Short-term teriparatide delivery and osseointegration: a clinical feasibility study.
Author(s): Kuchler U, Luvizuto ER, Tangl S, Watzek G, Gruber R
Affiliation(s): Department of Oral Surgery, Medical University of Vienna, Sensengasse 2a, A-1090 Vienna, Austria.
Publication date & source: 2011-08, J Dent Res., 90(8):1001-6. Epub 2011 May 9.
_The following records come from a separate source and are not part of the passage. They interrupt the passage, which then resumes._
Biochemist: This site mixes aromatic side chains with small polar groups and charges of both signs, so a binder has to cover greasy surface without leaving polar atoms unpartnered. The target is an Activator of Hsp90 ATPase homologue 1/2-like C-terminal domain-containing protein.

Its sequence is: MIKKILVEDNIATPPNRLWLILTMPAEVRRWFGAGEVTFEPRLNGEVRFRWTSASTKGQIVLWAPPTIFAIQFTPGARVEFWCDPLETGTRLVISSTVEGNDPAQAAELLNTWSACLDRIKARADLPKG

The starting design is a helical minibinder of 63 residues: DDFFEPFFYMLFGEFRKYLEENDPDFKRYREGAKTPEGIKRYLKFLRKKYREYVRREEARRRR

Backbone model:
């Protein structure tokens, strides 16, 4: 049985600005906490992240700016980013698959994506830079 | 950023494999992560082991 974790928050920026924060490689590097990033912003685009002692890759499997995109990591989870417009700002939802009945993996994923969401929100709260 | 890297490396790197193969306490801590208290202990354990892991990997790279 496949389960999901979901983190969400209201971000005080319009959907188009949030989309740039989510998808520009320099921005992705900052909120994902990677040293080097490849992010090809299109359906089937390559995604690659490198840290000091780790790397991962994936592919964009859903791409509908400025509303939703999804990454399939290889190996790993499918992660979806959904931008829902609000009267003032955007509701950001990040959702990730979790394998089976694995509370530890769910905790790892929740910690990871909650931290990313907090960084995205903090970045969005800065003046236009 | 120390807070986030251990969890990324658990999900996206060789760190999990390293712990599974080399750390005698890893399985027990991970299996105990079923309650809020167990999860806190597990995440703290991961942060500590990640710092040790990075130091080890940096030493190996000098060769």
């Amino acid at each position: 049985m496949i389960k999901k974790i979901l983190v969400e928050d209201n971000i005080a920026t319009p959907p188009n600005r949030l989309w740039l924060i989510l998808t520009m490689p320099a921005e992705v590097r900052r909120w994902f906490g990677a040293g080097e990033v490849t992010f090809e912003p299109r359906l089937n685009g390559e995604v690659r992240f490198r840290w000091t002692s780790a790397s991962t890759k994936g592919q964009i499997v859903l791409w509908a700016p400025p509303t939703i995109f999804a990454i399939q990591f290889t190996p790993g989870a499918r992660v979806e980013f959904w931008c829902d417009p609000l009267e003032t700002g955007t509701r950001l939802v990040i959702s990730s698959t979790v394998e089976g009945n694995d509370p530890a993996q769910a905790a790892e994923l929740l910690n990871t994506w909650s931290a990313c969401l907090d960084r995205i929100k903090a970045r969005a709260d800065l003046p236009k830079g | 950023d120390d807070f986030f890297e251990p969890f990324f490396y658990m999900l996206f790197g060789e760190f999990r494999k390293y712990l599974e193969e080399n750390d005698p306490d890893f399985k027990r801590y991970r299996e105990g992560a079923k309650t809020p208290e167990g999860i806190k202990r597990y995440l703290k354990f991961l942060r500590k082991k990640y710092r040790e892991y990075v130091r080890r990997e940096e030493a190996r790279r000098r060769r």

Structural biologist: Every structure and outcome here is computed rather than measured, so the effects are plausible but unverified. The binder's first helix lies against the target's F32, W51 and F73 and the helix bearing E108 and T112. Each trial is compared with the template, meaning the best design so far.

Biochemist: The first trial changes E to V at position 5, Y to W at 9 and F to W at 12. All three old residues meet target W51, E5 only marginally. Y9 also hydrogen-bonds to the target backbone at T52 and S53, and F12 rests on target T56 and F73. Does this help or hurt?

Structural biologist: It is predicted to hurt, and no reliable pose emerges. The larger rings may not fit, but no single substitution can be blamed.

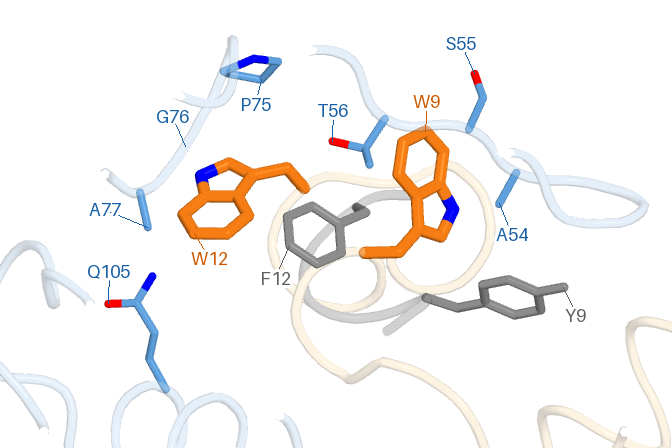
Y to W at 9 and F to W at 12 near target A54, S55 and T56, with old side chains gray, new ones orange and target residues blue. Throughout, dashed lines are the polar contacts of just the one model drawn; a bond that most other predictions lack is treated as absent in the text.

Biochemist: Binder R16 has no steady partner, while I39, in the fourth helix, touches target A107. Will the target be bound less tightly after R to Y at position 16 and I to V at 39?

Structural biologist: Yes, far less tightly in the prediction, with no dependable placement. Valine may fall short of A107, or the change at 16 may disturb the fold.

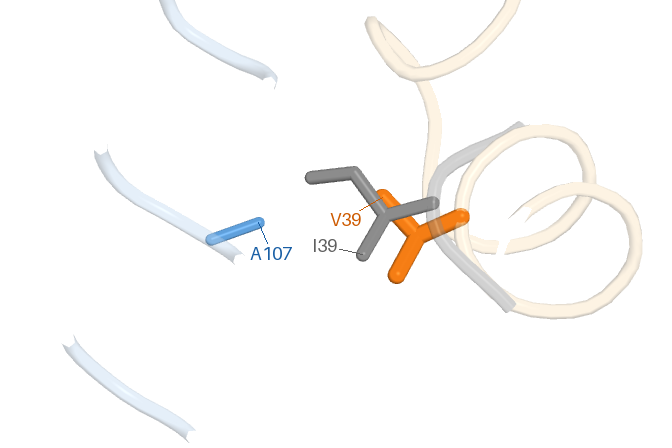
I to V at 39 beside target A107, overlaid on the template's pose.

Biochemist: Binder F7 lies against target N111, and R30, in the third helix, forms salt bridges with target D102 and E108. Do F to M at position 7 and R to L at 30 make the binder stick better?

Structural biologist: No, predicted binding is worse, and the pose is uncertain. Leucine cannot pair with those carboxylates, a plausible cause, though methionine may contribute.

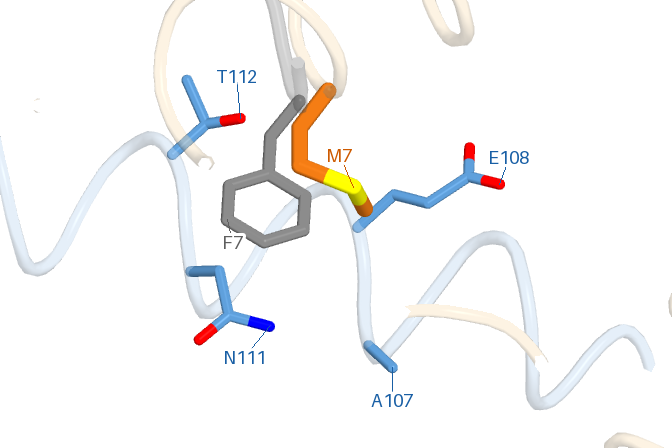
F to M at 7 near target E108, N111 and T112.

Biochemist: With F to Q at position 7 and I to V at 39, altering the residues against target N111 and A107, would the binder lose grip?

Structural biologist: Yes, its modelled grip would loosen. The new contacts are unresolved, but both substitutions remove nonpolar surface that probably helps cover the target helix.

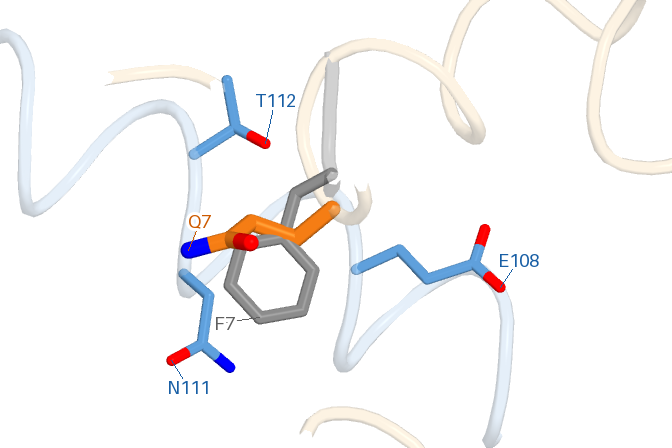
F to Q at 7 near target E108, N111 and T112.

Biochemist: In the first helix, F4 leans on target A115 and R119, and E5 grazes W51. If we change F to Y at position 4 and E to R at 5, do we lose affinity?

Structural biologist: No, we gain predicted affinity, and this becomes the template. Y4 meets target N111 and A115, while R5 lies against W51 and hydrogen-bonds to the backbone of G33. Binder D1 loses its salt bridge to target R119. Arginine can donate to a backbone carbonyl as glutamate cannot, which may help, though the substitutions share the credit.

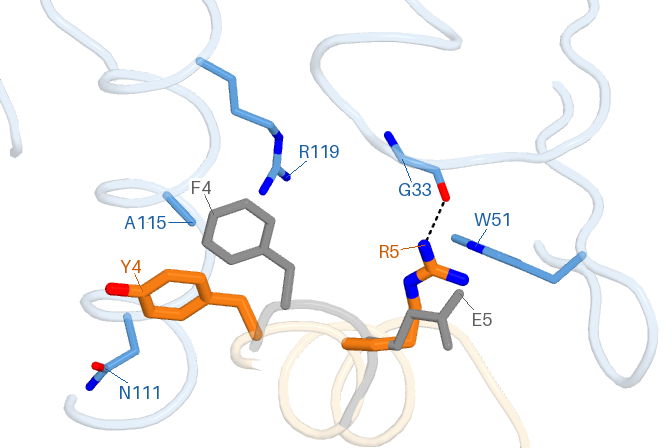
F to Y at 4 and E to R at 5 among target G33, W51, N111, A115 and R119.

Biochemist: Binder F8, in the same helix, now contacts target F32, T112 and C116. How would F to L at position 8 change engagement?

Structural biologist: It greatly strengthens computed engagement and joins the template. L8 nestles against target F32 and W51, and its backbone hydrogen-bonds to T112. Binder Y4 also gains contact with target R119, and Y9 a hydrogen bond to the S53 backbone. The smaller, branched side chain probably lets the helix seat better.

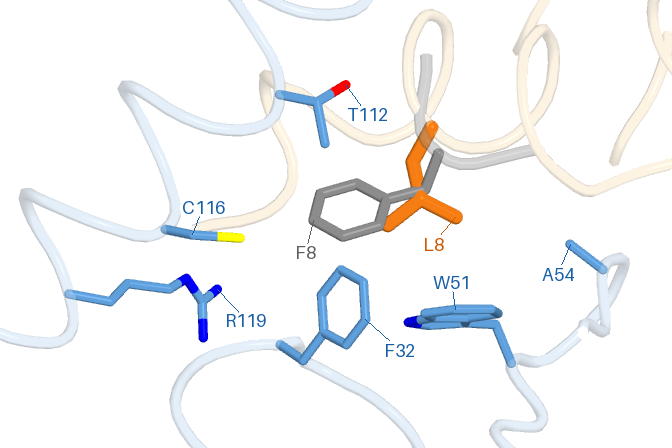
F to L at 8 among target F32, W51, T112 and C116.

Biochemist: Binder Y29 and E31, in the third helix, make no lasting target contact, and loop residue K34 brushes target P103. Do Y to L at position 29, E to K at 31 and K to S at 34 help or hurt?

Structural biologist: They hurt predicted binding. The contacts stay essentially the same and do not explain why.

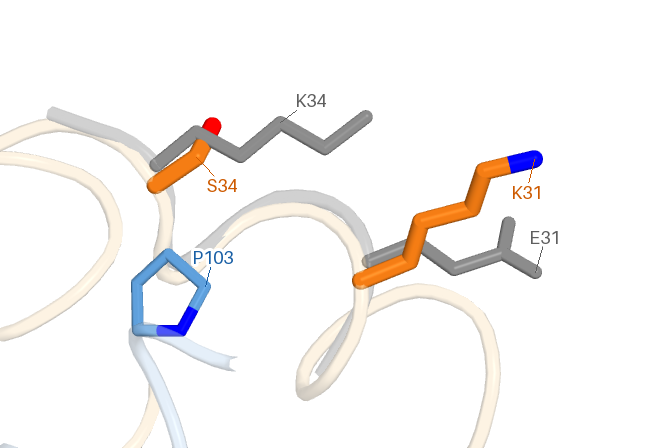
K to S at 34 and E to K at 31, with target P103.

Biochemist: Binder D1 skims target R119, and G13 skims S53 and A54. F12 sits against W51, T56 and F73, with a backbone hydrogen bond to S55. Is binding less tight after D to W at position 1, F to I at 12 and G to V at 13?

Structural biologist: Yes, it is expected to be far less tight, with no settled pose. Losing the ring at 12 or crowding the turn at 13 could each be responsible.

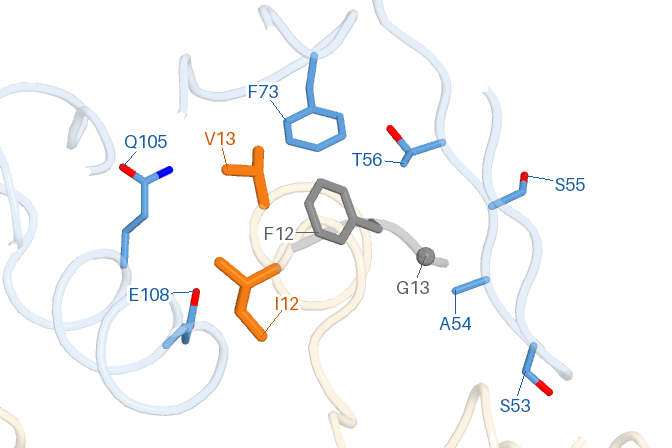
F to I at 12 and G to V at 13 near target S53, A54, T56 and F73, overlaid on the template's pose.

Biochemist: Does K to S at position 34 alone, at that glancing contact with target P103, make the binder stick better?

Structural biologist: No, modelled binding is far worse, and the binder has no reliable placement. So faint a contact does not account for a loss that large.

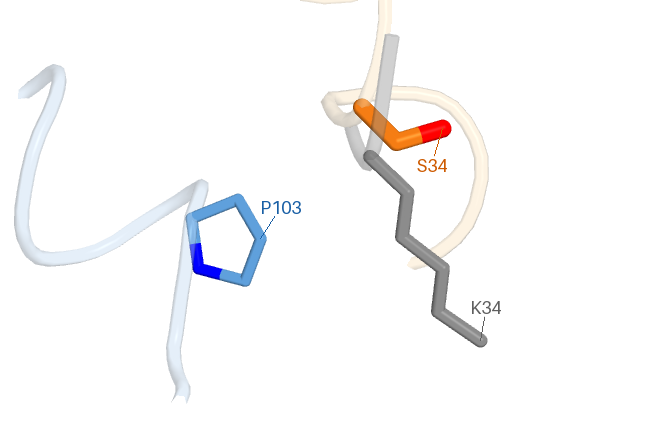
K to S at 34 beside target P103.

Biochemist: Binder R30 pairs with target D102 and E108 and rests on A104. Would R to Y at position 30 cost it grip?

Publication type: Randomized Controlled Trial; Research Support, Non-U.S. Gov't
Teriparatide is an anabolic osteoporosis therapeutic agent that can improve healing after fractures and periodontal surgeries. Clinical studies investigating the effects of teriparatide on the osseointegration of titanium implants have not been performed. We conducted an open-label randomized controlled feasibility study and included 24 individuals with edentulous lower jaws. The participants received 2 study implants in the mandible during interforaminal dental implant surgery. They were randomly assigned to receive either 20 microg of teriparatide once daily for 28 days or no treatment. Study implants were retrieved from 23 participants after 9 weeks and were subjected to histomorphometric analyses. Endpoints were new bone-volume-per-tissue-volume (NBV/TV) and new bone-to-implant-contact (NBIC). We report here that median values of NBV/TV in the control and the teriparatide groups were 15.4% vs. 17.6% in the periosteal compartment, 11.3% vs. 16.5% in the cortical compartment, and 7.3% vs. 12.0% in the medullary compartment, respectively. NBIC median values in the control and the teriparatide groups were 3.3% vs. 4.1% in the periosteal compartment, 5.0% vs. 4.4% in the cortical compartment, and 0.3% vs. 1.4% in the medullary compartment, respectively. The results provide the first histological data on the osseointegration of titanium study implants in individuals treated with teriparatide. ClinicalTrials.gov number, NCT00089674.